Related Article: Architecting iOS Apps with "Core"

Design

Class Diagram

  • Core is simply a box that represents our app.
  • Components are our features.
  • Actions are the changes that happen on the system.
  • Subscribers can be anything. It can be a console app. It can be an iOS app. It can be our test suite.

Core can be seen as a Redux, Flux and MVVM hybrid.

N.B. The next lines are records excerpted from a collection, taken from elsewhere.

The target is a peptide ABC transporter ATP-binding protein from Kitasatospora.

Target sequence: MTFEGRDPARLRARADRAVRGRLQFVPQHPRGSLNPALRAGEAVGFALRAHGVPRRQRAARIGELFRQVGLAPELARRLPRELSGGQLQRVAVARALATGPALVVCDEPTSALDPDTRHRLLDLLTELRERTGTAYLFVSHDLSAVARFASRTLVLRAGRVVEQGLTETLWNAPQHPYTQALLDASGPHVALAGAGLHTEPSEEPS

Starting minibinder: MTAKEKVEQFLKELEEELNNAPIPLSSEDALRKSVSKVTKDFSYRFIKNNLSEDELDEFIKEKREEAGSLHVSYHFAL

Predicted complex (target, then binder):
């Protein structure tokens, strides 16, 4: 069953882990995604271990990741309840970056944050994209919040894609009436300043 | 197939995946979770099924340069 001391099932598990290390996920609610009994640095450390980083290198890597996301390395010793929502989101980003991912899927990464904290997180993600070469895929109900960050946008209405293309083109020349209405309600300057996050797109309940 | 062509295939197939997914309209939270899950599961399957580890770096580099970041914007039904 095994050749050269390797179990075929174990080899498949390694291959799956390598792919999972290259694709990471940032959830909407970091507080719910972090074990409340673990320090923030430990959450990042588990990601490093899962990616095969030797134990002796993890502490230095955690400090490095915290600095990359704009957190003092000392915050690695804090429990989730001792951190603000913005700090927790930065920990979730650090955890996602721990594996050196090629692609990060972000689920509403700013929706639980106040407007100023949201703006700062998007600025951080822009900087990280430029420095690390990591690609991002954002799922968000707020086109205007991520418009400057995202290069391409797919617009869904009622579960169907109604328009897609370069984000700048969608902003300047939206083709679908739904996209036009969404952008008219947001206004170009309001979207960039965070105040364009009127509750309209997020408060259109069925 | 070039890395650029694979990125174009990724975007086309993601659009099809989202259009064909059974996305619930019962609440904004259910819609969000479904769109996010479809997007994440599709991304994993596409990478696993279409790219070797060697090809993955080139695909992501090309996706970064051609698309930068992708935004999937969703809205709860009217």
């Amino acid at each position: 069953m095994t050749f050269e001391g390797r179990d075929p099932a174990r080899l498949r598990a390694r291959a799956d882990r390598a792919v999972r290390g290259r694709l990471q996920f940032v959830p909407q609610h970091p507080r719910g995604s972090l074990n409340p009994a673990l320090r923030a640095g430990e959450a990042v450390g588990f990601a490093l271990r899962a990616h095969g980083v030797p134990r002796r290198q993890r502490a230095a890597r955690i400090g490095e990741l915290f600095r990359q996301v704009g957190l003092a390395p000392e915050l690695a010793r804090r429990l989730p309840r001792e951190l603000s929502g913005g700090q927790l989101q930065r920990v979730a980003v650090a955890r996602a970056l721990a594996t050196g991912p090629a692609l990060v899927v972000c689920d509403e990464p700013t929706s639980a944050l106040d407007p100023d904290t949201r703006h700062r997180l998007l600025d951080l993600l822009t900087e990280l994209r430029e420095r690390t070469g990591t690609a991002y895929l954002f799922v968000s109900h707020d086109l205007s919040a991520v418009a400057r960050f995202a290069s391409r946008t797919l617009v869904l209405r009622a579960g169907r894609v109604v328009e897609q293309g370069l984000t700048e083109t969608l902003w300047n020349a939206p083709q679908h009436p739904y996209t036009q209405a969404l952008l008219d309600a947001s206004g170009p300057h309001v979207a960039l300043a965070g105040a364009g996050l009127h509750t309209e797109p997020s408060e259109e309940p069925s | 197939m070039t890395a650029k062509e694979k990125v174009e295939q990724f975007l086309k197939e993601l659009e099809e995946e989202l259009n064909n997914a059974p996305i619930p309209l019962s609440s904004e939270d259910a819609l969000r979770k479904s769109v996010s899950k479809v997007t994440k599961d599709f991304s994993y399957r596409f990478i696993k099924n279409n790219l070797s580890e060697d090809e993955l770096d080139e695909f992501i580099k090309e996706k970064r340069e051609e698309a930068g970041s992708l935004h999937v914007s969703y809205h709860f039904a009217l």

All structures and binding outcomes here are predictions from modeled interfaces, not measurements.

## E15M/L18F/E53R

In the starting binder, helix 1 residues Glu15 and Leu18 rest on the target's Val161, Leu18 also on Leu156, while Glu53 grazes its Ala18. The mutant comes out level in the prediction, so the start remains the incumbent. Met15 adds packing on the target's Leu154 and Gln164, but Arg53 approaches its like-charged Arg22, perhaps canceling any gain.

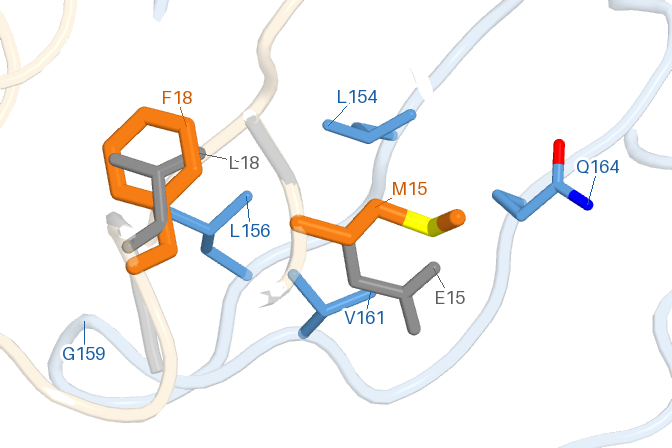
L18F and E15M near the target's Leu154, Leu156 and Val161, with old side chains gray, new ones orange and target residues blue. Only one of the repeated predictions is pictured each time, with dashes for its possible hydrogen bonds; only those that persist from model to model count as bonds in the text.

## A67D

Main differences between Core and Redux:

  • Redux is static. It expects you to define a big fat structure that expresses the app state in compile time. This can be challenging if you have reusable controllers that you present here and there a number of times. Especially in cases where your application flow is altered by server responses, you cannot easily define your app state in compile time without hacking the architecture. Core is dynamic. You only need to define the state and actions for the component you are working on. Transition between components is handled dynamically.

  • In Redux, there is no standard way to implement navigation between components. With Core, you get native navigation support.

  • Redux focuses on application state, whereas Core focuses on isolated component state. In this regard, I find it easier to work in isolation on one component rather than getting lost in huge application state.

  • In Redux, since the state is global, it’s easy to forget to do state clean-up when a screen is popped from the navigation stack. In Core, since every component stores its own state, when you remove a component from the tree, state gets disposed along with it. This is handled internally by navigation mechanism.

Implementation

I'll follow the tradition and start with countdown example.

State:

struct CountdownState: State {
  var count: UInt
}

Actions:

enum CountdownAction: Action {
  case tick
}

Component:

class CountdownComponent: Component<CountdownState> {
  
  func process(action: Action) {
    guard let action = action as? LoginAction else { return }
    switch action {
    case .tick:
      tick()
    }
  }
  
  private func tick() {
    var state = state 
    state.count = state.count - 1
    if state.count == 0 {
      let nextComponent = ResultComponent()
      let navigation = BasicNavigation.push(nextComponent, from: self)
      commit(state, navigation)
    } else {
      commit(state)
    }
  }
}

More complex examples:

Installation

Using CocoaPods

Add the following line to your Podfile:

pod 'CoreArchitecture'

Using Carthage

Add the following line to your Cartfile:

github "gokselkoksal/Core"

Manually

Drag and drop Sources folder to your project.

It's highly recommended to use a dependency manager like CocoaPods or Carthage.

Alternatives

You can also check out ReSwift, Reactor or Dispatch for pure Redux and Flux implementations for Swift.

License

Core is available under the MIT license.